▶ Problem requirements
The answer consists solely of the lines running from the one with "Glutamate 100 to proline and glycine 103 to tryptophan near" through the final line below, transcribed exactly and without any pictures.

(Recorded data)
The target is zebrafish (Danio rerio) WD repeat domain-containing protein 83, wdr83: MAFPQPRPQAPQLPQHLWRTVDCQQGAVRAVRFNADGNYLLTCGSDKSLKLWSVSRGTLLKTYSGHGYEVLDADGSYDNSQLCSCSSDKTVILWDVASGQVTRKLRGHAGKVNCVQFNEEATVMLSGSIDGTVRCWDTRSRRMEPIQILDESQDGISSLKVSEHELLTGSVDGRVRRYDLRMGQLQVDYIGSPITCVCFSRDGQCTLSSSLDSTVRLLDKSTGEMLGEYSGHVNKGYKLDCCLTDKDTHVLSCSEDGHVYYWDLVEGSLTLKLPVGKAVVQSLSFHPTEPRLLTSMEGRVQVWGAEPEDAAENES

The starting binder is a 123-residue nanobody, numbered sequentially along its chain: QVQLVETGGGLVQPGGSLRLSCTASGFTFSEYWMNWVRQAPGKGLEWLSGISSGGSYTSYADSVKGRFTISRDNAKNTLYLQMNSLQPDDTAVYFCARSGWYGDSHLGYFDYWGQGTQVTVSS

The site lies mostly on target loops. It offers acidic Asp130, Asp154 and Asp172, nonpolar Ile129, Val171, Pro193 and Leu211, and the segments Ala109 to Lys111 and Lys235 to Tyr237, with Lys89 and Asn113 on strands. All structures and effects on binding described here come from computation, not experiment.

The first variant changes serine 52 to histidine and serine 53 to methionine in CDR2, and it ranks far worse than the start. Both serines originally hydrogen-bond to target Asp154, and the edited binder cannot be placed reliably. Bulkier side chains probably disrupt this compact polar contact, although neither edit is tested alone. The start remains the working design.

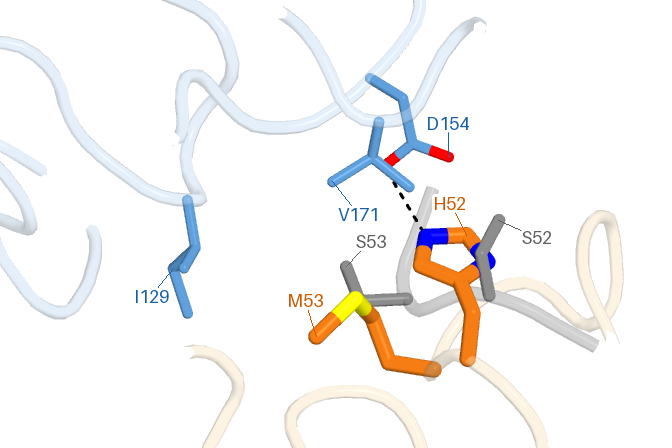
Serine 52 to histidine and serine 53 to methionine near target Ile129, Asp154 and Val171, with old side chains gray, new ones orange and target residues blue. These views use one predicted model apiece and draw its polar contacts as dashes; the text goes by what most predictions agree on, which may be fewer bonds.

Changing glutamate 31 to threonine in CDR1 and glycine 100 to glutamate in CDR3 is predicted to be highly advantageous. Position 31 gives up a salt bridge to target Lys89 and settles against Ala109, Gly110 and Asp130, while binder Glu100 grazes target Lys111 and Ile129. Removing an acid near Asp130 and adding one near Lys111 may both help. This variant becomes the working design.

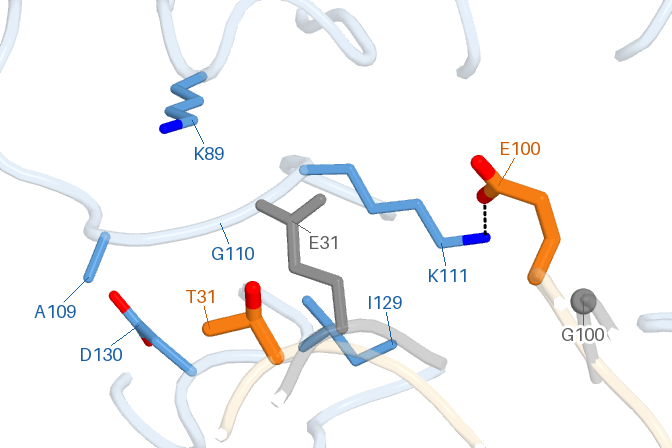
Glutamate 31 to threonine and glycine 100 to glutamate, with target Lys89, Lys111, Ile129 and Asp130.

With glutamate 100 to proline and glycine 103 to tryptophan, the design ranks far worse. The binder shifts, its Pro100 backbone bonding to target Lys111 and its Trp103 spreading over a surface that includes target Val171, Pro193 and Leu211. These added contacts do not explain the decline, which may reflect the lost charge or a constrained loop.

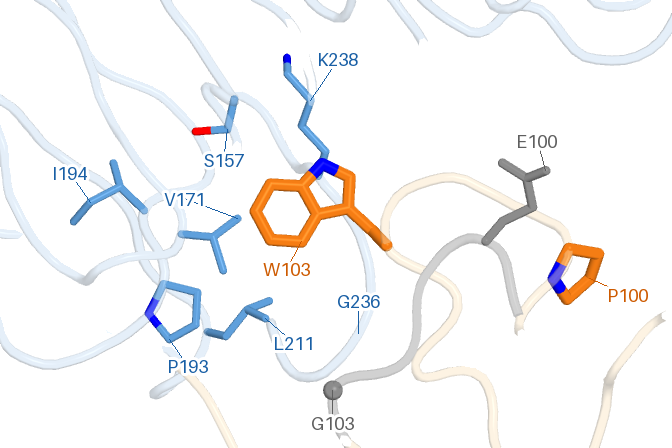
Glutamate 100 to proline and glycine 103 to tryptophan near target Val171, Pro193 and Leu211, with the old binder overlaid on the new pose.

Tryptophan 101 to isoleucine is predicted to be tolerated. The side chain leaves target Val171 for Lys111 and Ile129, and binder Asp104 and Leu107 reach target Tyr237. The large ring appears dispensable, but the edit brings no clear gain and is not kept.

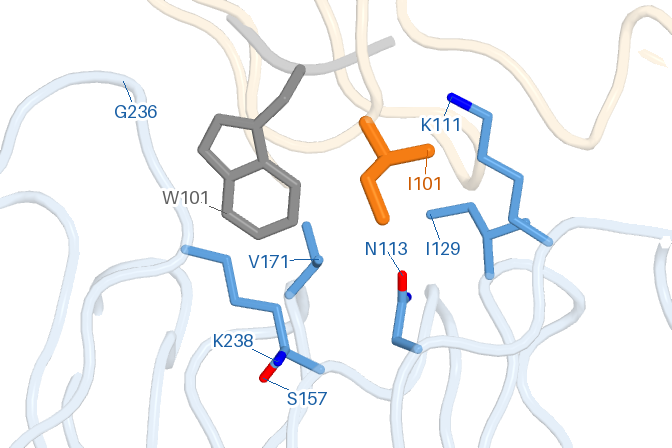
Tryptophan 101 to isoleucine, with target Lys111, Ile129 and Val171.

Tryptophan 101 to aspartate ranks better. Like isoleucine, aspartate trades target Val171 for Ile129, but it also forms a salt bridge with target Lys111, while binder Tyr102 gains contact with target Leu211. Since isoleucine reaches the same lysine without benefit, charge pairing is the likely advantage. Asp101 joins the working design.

▶ Expected output
Glutamate 100 to proline and glycine 103 to tryptophan near target Val171, Pro193 and Leu211, with the old binder overlaid on the new pose.

Tryptophan 101 to isoleucine is predicted to be tolerated. The side chain leaves target Val171 for Lys111 and Ile129, and binder Asp104 and Leu107 reach target Tyr237. The large ring appears dispensable, but the edit brings no clear gain and is not kept.

Tryptophan 101 to isoleucine, with target Lys111, Ile129 and Val171.

Tryptophan 101 to aspartate ranks better. Like isoleucine, aspartate trades target Val171 for Ile129, but it also forms a salt bridge with target Lys111, while binder Tyr102 gains contact with target Leu211. Since isoleucine reaches the same lysine without benefit, charge pairing is the likely advantage. Asp101 joins the working design.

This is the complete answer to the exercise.